The graphic work was quite simple with the Tetris game. Graphic objects are simply declared as small bitmap objects (as often with graphic games objects). I also paste here the tetris block and tetris stack declaration as an implementation overview :
const uint8_t blockI[2] = {
B1111,
B0000
};
const uint8_t blockO[2] = {
B0011,
B0011
};
const uint8_t blockT[2] = {
B0010,
B0111
};
const uint8_t blockS[2] = {
B0011,
B0110
};
const uint8_t blockZ[2] = {
B0110,
B0011
};
const uint8_t blockJ[2] = {
B0111,
B0100
};
const uint8_t blockL[2] = {
B0111,
B0001
};
struct RGB {
byte r;
byte g;
byte b;
};
class tBlock { // tetris block
private:
RGB color;
void minmax(int _x, int _y);
public:
int x0;
int y0;
uint8_t *b;
int x_max;
int y_xmax;
int x_min;
int y_xmin;
int rotation;
int width;
int height;
bool blockedRotation;
bool blockedDown;
bool blockedRight;
bool blockedLeft;
tBlock(uint8_t _b[2], RGB _c, int _x0, int _y0);
void draw(Adafruit_NeoMatrix *_m);
void moveDown(void);
void moveRight(void);
void moveLeft(void);
void rotate(void);
void freeze(void);
void unfreeze(void);
void reset(void);
};
class tStack { // tetris stack
private:
uint8_t stack[TETRIS_STACK_HEIGHT];
bool empty;
RGB color;
int height(int c);
void removeLine(int i);
public:
tStack(RGB _c);
bool contact(tBlock *_b);
bool merge(tBlock *_b);
void moveDown(tBlock *b);
int searchFullLines(void);
void animeFullLine(Adafruit_NeoMatrix *_m, int i);
int removeFullLines(Adafruit_NeoMatrix *_m);
void clean(void);
void dump(void);
void draw(Adafruit_NeoMatrix *_m);
};
Sound and MusicA very small research allowed to find github contributions to the well known tetris music for arduino boards.

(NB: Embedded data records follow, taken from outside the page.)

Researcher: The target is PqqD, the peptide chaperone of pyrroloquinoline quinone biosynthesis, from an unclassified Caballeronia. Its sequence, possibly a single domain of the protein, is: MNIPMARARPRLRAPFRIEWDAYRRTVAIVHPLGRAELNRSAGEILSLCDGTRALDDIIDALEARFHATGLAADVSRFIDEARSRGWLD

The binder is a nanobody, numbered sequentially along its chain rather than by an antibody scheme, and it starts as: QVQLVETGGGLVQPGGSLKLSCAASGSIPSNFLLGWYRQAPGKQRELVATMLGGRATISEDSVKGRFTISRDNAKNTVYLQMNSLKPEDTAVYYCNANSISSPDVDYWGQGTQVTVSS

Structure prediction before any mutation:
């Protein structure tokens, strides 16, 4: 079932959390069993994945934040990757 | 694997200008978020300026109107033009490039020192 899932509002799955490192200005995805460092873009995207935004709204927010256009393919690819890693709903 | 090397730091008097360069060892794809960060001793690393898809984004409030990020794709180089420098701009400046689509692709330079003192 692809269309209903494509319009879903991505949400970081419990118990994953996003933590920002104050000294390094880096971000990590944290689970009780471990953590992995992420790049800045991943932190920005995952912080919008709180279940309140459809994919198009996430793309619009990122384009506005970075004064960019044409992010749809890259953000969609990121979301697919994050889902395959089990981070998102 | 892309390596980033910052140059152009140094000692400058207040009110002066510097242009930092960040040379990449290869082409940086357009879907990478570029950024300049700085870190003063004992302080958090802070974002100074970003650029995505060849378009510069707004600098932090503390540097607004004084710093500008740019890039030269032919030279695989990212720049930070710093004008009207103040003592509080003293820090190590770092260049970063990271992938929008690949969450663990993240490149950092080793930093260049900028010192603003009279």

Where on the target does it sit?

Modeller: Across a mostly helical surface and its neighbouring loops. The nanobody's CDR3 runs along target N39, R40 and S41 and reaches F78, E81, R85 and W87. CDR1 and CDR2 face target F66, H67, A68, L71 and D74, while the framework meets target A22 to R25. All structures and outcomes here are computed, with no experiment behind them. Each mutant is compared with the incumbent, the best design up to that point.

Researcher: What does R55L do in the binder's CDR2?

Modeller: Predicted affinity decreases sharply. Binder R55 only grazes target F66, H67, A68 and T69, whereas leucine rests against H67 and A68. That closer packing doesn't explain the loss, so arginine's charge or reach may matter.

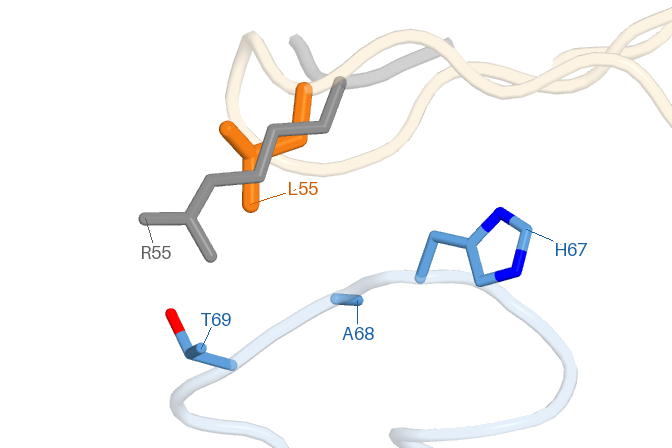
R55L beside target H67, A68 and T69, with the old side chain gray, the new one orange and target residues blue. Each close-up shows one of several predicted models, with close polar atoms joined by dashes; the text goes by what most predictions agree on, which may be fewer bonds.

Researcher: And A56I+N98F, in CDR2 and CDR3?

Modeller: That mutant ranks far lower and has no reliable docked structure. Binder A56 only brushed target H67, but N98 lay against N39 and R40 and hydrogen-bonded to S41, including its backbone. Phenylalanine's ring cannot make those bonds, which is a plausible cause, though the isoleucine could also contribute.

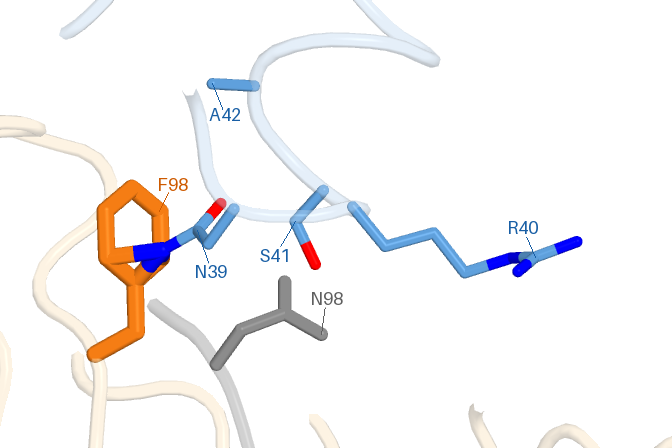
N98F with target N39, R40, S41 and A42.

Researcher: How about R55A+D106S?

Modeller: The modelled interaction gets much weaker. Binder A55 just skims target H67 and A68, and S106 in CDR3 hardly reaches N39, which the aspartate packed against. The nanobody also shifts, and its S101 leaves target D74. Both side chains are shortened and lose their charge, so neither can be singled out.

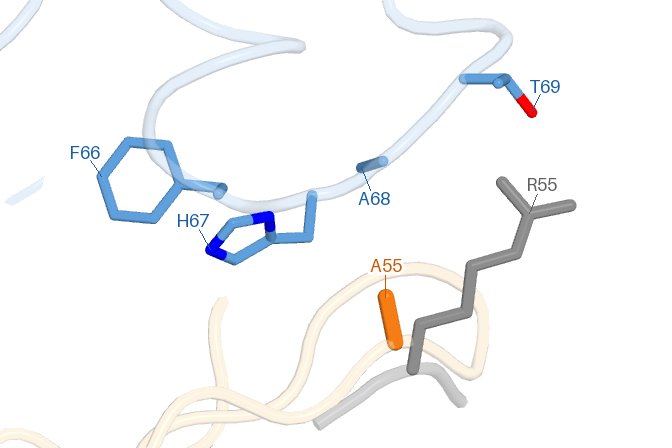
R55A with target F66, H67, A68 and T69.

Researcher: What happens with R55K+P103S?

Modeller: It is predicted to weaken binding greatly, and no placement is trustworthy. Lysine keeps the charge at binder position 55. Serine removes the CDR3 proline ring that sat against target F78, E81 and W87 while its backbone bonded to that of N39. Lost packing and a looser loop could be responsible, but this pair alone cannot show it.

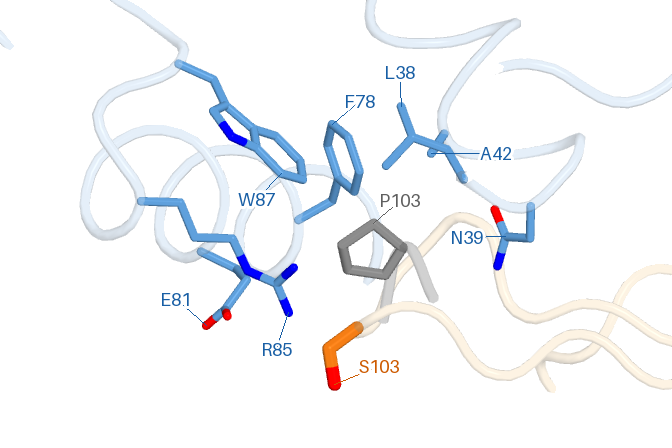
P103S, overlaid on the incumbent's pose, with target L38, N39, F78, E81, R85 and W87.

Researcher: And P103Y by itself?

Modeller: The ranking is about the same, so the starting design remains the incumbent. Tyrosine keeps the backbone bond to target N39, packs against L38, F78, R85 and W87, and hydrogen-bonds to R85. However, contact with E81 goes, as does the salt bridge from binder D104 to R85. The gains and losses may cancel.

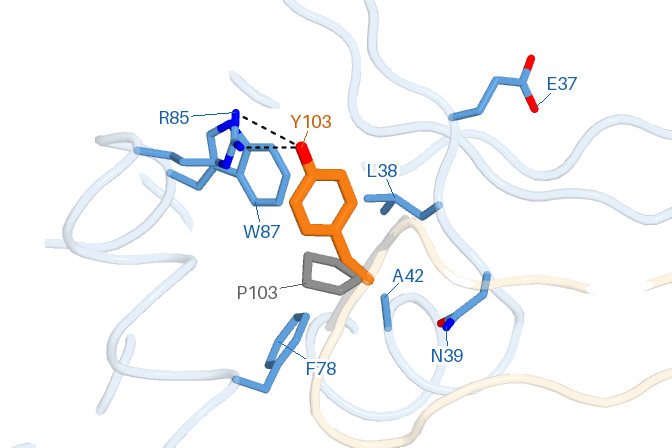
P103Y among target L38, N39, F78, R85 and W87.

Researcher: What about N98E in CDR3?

I kindly hacked what I found in order the music to play and not to block the game.
Music is something that can benefit from great SRAM usage optimization. As all music is known before the program to run, it means all music or FX sounds is static data we can store on Flash Memory rather than on SRAM using the PROGMEM feature of the Arduino UNO board.
What to do next ?Fix a couple of bugs (the ghost brick feature, you need play!)
Remove the cheat button in this tetris game (would you find it ?)
Short term
Work on the game storage on an SD card. Would need to have a specific program on board to be able load a game.
Add a second joystick to this prototype (split the screen in 2 parts, bottom of the tetris stack in the middle of the screen, when a user complete a line it pushes a line into other player screen).
Long term
Investigate Arduino UNO with wifi and think about network gaming prototypes.